Encouraging a Product Management Team to use AI

You’ve likely seen countless articles on why AI is transformative, and you’ve read about the various and sundry LLMs that are out there.

This article takes a different approach: how do you actually get your product management team to consistently use AI to help level up your team?

While I don’t claim to have cracked this nut entirely, it is something that I’ve worked on, and thought it would be helpful to share with other product people interested in bringing AI to their teams.

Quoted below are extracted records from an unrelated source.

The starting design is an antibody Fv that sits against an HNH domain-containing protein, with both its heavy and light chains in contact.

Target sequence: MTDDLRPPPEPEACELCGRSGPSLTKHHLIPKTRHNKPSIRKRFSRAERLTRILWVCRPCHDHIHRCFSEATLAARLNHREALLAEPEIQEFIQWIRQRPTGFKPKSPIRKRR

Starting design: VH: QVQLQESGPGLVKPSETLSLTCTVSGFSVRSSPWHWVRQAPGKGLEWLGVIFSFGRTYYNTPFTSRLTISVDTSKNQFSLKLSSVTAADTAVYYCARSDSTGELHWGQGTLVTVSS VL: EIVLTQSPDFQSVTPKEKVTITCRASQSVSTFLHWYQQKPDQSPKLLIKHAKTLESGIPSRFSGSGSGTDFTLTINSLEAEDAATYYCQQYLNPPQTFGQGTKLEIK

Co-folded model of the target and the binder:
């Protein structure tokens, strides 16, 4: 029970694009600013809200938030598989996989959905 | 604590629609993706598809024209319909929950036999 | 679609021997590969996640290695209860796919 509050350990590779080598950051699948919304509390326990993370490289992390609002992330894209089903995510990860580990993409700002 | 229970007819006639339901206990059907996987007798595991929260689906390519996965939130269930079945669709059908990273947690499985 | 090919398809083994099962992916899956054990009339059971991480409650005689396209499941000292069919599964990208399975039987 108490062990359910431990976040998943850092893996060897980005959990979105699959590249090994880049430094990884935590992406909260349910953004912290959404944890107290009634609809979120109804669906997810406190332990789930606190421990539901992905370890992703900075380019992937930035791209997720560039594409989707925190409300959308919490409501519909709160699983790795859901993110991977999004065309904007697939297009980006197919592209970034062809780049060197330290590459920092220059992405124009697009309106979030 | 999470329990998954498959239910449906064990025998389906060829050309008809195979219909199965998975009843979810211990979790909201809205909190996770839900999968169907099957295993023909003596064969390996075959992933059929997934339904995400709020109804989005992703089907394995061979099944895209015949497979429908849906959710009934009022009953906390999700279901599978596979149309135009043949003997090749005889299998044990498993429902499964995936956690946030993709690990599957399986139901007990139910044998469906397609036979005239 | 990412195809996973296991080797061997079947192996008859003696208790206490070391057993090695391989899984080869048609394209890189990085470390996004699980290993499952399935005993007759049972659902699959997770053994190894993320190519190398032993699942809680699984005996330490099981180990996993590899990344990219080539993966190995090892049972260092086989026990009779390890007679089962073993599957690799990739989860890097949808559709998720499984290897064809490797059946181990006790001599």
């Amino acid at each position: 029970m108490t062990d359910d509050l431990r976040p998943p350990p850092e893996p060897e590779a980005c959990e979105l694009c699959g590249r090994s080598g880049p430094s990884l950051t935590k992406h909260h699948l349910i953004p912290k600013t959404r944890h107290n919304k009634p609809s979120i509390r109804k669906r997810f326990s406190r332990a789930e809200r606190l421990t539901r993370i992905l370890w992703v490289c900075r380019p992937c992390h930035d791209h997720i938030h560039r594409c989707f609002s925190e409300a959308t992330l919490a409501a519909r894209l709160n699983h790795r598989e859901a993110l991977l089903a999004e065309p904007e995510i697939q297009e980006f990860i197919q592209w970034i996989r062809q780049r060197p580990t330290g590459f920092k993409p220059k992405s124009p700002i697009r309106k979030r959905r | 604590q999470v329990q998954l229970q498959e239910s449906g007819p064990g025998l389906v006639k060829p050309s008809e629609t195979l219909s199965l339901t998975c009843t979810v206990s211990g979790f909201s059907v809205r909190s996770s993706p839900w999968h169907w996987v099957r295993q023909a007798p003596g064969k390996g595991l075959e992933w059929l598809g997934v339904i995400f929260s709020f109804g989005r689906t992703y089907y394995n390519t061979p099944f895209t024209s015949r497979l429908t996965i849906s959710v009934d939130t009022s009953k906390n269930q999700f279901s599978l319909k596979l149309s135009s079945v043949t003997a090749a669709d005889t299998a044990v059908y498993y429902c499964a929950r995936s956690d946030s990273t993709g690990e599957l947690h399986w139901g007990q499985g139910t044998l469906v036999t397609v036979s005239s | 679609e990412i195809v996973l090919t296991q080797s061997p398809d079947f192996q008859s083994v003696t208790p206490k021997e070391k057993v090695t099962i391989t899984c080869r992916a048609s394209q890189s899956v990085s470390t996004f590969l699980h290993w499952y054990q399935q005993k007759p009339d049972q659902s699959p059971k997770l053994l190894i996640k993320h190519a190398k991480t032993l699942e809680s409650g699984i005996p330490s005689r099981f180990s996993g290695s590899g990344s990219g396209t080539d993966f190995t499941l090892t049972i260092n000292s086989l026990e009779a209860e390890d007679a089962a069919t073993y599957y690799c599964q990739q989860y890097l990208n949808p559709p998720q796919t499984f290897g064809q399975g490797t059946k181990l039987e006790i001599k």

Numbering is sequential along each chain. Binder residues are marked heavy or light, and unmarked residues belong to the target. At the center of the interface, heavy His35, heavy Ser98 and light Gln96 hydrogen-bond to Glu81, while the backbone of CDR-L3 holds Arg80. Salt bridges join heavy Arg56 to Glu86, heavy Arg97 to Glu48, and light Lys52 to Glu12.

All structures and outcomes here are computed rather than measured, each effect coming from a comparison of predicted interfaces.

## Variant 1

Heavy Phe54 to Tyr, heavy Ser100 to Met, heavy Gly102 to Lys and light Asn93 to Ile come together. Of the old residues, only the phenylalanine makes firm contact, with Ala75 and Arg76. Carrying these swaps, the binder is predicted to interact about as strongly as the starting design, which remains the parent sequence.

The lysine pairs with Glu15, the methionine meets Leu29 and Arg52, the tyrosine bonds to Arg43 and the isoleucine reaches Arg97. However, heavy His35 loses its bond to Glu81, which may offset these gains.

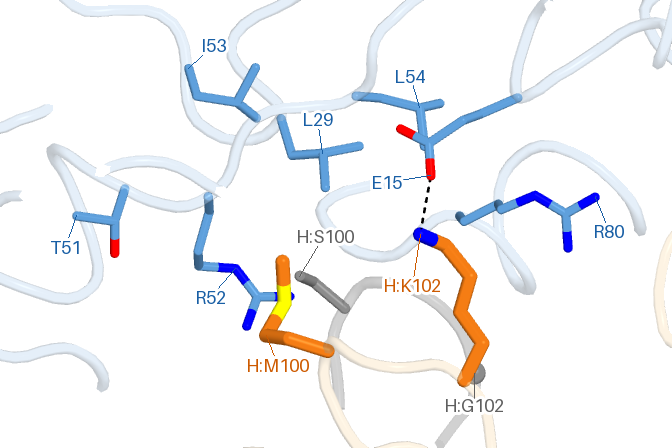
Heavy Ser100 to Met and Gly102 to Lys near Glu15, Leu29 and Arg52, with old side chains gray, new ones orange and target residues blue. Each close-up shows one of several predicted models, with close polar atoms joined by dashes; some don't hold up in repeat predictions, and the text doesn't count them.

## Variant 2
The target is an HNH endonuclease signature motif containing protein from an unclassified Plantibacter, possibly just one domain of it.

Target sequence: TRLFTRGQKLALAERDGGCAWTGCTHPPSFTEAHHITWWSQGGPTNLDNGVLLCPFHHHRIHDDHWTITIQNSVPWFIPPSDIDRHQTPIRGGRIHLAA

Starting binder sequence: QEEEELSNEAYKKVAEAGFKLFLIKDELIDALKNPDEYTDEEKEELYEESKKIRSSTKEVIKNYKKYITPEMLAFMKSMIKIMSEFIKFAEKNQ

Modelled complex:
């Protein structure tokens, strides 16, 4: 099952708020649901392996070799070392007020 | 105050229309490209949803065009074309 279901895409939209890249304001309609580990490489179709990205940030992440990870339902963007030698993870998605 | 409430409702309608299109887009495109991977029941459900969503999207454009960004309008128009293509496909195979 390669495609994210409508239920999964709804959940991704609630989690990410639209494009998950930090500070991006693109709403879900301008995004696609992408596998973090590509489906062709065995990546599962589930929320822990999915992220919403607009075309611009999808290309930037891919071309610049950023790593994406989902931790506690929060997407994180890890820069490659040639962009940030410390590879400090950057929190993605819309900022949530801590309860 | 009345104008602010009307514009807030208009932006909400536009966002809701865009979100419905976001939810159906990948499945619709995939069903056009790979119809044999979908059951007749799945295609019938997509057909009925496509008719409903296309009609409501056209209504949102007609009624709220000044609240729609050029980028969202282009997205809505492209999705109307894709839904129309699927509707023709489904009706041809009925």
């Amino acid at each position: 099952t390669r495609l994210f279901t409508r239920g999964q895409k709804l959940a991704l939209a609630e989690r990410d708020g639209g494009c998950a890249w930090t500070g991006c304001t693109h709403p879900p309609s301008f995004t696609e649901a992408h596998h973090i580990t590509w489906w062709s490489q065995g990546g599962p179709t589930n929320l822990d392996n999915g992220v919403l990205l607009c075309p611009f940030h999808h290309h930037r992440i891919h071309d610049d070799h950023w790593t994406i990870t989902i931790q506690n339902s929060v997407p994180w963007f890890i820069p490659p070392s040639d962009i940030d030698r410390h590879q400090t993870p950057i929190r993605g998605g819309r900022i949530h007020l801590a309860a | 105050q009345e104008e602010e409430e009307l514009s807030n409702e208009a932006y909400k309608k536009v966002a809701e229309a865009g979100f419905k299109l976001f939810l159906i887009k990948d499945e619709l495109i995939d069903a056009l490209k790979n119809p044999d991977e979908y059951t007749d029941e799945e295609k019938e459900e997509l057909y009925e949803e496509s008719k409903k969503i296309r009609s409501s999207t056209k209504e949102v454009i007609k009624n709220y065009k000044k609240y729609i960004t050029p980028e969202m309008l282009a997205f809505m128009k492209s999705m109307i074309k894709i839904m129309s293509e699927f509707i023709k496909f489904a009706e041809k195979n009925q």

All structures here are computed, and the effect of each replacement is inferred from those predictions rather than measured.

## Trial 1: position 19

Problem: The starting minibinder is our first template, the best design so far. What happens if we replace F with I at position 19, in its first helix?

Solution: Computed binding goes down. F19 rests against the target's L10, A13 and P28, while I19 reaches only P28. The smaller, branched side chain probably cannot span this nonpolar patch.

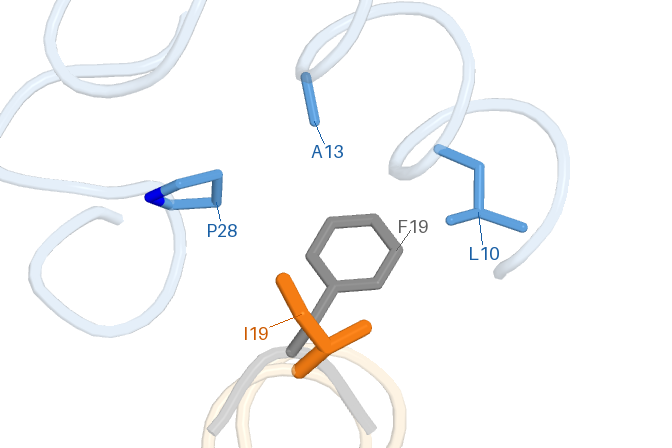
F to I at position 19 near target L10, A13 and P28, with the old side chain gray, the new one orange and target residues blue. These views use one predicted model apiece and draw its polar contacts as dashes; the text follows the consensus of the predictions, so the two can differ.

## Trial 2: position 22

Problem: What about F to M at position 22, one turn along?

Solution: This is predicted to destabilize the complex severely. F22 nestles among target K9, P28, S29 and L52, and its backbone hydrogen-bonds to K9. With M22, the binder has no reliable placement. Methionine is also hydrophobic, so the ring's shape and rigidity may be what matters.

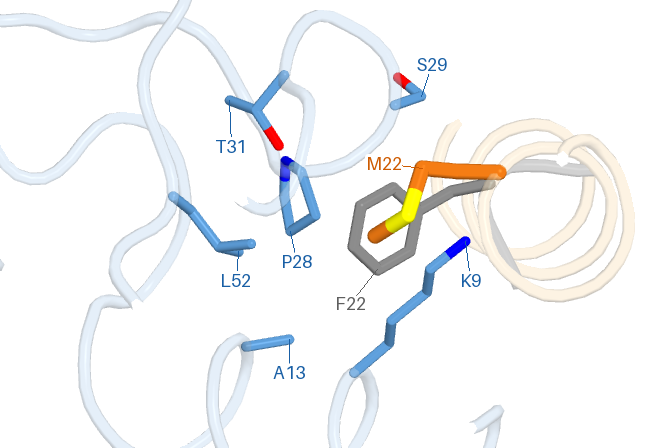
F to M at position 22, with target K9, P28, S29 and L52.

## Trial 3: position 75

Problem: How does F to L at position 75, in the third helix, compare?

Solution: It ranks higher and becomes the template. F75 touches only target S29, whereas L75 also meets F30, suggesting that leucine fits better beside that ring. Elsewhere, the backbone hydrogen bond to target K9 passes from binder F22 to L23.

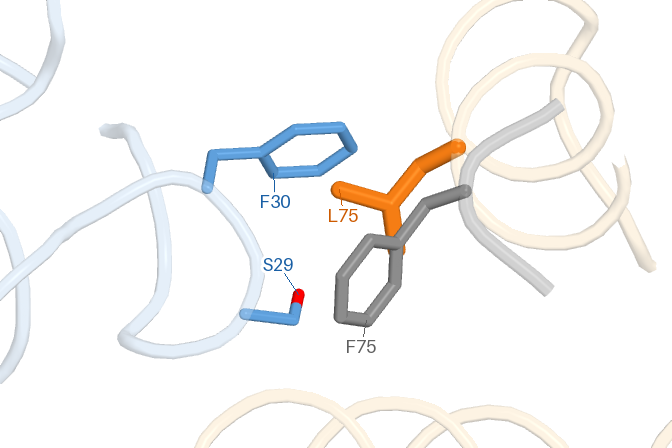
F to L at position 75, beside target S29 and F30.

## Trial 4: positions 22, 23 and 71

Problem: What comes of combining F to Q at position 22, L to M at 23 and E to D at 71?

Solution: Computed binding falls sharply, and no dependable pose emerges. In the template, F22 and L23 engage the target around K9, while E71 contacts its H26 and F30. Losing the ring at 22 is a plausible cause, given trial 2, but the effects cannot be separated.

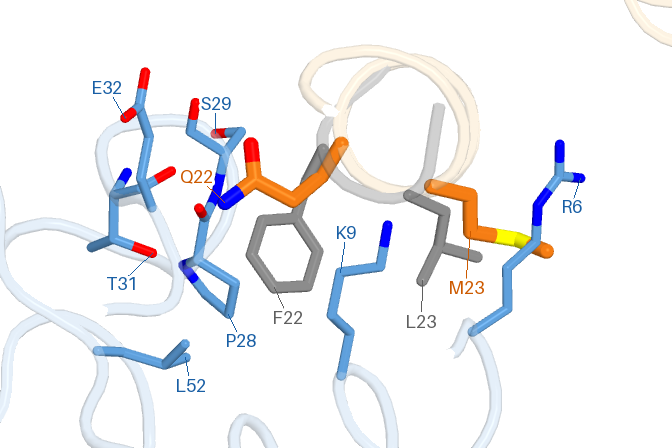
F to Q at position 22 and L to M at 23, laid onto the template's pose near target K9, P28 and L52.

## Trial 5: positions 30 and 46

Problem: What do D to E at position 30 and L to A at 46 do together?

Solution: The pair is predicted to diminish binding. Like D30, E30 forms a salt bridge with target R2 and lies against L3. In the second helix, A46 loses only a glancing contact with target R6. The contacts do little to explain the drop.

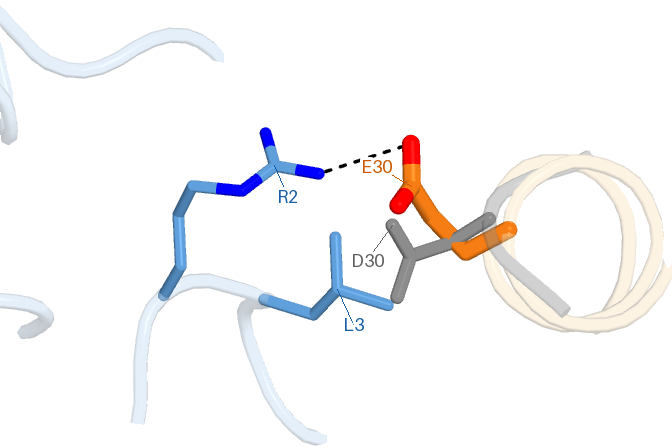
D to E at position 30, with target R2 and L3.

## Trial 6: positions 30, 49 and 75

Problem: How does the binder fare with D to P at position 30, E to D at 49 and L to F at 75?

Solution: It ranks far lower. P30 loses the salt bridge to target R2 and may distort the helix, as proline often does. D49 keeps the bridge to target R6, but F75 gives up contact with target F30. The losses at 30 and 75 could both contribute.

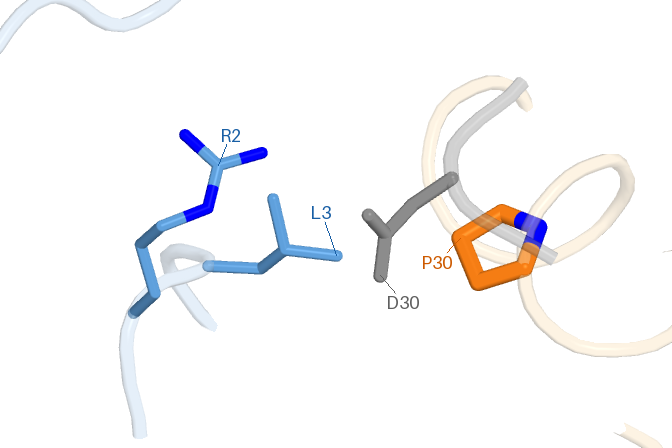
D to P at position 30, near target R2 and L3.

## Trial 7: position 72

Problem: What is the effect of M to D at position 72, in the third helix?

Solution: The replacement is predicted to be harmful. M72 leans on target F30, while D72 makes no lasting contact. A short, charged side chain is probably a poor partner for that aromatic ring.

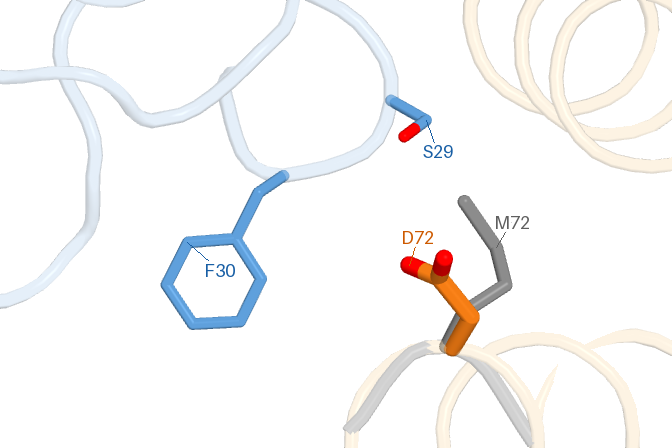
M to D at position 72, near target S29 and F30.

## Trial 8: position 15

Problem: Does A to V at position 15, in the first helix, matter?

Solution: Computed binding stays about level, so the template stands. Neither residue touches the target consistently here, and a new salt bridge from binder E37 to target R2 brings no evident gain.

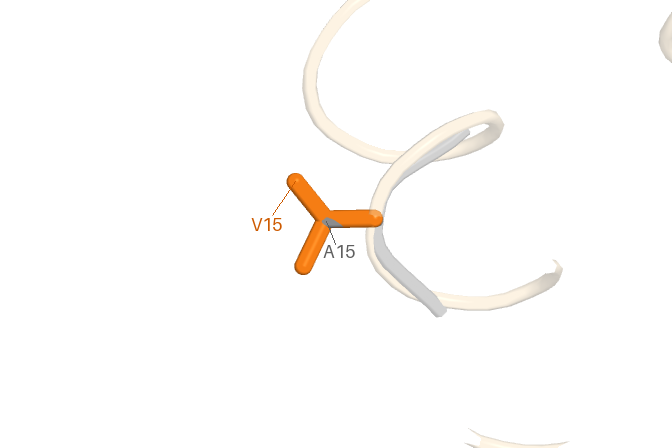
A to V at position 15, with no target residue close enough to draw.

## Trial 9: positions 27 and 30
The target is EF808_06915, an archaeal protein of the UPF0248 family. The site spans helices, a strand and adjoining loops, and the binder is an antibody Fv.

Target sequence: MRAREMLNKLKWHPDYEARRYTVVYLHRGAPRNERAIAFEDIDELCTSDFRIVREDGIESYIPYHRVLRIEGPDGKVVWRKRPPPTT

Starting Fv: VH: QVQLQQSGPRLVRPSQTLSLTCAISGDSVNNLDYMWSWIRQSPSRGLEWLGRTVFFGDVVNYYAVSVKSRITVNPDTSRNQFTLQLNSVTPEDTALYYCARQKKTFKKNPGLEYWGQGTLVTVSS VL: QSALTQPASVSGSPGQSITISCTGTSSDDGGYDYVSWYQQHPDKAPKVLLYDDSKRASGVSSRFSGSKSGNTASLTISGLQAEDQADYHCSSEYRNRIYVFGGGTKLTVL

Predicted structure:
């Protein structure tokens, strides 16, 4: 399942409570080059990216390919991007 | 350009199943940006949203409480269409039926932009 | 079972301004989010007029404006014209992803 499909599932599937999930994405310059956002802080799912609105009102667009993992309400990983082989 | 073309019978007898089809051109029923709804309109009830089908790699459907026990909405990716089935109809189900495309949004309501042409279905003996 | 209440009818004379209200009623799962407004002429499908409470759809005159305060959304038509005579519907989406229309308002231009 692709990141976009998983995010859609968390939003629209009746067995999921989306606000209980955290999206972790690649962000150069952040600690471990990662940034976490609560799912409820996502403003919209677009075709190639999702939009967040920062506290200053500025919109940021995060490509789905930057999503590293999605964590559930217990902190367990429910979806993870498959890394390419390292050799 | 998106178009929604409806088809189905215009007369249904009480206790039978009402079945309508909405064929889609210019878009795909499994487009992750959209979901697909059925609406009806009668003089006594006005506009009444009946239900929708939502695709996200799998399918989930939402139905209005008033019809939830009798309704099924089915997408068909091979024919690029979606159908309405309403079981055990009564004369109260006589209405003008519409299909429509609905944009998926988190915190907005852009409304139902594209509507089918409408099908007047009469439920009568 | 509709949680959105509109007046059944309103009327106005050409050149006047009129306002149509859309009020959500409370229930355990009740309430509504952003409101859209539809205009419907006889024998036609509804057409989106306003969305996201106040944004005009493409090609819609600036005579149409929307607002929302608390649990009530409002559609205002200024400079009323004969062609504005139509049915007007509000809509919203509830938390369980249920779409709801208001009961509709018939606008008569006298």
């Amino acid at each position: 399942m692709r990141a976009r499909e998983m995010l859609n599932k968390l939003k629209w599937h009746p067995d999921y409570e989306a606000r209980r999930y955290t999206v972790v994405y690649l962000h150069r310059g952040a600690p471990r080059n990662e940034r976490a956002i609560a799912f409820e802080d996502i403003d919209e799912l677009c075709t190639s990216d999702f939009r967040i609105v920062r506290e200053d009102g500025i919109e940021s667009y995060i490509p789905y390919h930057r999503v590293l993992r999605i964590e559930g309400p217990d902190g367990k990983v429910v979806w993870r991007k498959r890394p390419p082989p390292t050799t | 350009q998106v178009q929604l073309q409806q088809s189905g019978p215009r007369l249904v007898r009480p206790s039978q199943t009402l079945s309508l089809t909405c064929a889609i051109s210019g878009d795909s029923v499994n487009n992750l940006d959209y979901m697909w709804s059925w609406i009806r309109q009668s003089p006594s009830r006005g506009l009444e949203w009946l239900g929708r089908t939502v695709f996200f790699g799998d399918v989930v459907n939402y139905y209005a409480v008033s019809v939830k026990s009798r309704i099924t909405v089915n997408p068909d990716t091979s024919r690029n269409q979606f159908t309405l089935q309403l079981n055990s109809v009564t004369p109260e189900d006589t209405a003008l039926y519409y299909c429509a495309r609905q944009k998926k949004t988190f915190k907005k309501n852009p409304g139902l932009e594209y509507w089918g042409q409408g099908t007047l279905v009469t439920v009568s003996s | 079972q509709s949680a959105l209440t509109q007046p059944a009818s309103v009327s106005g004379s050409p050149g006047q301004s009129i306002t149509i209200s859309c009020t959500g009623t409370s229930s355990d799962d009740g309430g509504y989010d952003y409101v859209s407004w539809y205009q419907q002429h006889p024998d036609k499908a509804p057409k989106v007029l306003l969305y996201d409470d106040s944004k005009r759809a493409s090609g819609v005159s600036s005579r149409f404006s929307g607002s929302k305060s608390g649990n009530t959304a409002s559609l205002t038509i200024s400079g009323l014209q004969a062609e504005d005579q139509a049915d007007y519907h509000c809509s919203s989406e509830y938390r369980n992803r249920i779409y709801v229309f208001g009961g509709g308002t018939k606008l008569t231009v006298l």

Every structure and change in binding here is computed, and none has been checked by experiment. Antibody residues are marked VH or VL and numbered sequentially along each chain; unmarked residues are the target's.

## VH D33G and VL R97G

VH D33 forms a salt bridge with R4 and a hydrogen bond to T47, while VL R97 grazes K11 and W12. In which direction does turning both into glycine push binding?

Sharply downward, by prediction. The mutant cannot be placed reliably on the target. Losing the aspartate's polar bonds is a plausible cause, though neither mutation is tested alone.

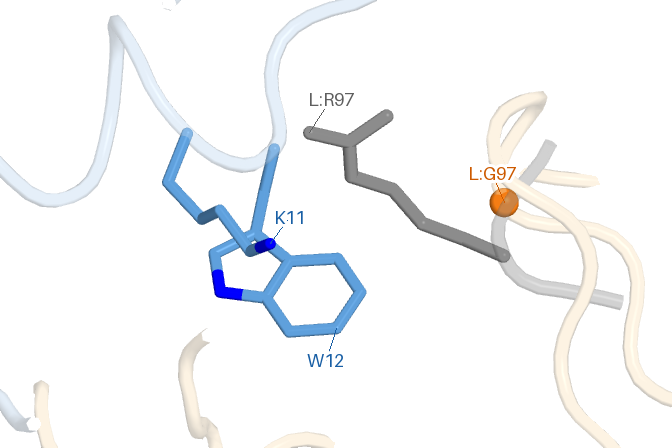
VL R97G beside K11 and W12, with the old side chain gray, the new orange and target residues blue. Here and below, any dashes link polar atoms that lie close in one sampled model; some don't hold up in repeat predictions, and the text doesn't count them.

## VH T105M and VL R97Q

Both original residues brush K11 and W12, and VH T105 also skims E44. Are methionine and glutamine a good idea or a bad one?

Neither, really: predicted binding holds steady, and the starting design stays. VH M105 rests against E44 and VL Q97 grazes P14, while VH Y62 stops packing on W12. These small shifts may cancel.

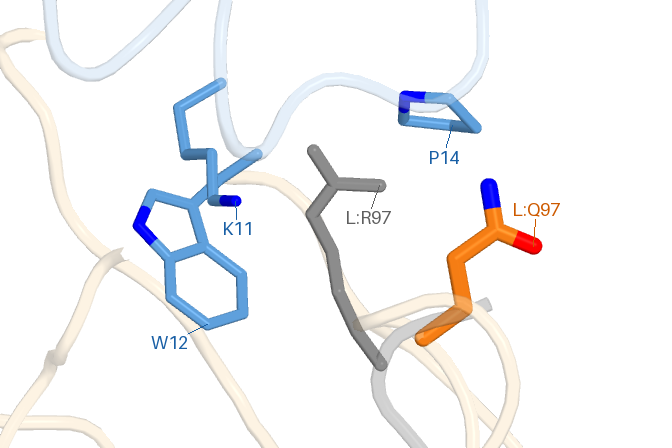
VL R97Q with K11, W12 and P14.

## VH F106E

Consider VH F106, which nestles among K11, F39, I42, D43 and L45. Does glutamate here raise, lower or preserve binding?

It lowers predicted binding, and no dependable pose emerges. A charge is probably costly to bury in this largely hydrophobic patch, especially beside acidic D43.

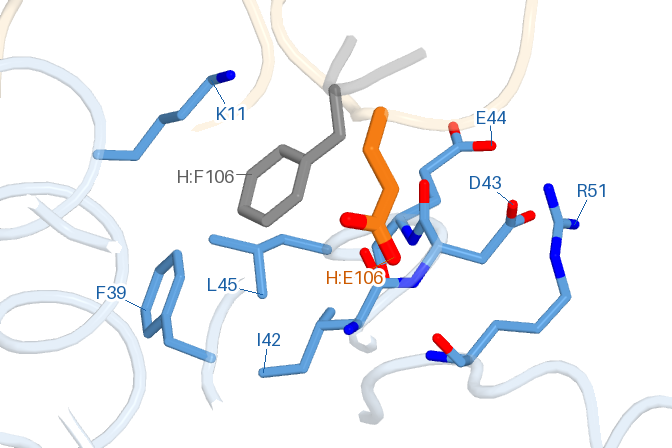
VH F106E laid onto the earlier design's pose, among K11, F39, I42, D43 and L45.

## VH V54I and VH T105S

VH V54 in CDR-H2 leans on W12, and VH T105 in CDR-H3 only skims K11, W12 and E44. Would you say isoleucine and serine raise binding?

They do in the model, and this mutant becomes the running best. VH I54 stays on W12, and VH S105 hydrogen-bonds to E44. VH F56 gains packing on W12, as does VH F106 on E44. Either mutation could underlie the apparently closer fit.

The process has looked something like this:

Make sure you understand your company’s policies around LLM/AI usage

  • This likely incorporates details around data security, such as not including PII even in secured paid accounts, and nothing company-specific in any free LLMs

Get access to any paid AI accounts available at your company, and start using the AI(s) yourself

  • You have to understand the possibilities yourself first

Add a few eager early adopters to the AIs and encourage their usage

  • Ensure they understand the company LLM//AI policy before they dive in

After a few weeks of this, bring the team together:

  • Have them read a relevant article before the meeting if possible. We read Lenny’s How to Use Perplexity in Your PM Work
    • While many had been interested in AI, this helped drive an understanding of practical uses
  • Review the company policy around LLM/AI policy
    • Not only is this important for the company, it’s important for your team: if they don’t feel comfortable knowing what they can and can’t put in which tools, they will be less likely to use them
  • Encourage the early adopters to share their use cases, including screensharing where possible
    • Share any useful company-specific prompts that people have created with the team
      • For example, I created a prompt to write story tickets and another to write bug tickets using our standard format
    • The early adopters shared other use cases as well, such as using LLMs to assist with:
      • SQL queries
      • Email and help article copywriting
      • Qualitative data analysis
    • We also shared where AI has not proven useful
      • I shared where I’d tried to use it for something math-related, and it totally fell on its face. Luckily, I realized this just before sharing inaccurate data with all of the leadership team!
  • Run a mini-workshop
    • We did this with a free version of Perplexity, where I gave my team a particular item to research related to decreasing churn within their respective products, and they each researched it with that tool instead of using Google. Then several of them shared what they found.
  • If there are multiple tools the team can use, make sure it’s clear which are best for which use cases

Once the team has access to the tools, ask the team on a regular basis what they are using AI for

  • For example, one team member brought up that ChatGPT enables you to install add-on modules, and she’d used one of those to create a complex flow diagram that would have otherwise taken her a lot of time
  • I shared with the team that I realized you could upload images to ChatGPT and it could ‘read’ the image, speeding up my ticket writing time when I wanted the copy from designs in the ticket

Share additional AI resources with the team, and encourage them to do the same

  • I’m a fan of the AI for Work newsletter, and encouraged my team to sign up as a source of ongoing AI news and information

I hope you find these ideas helpful in bringing AI to your own teams. Best of luck!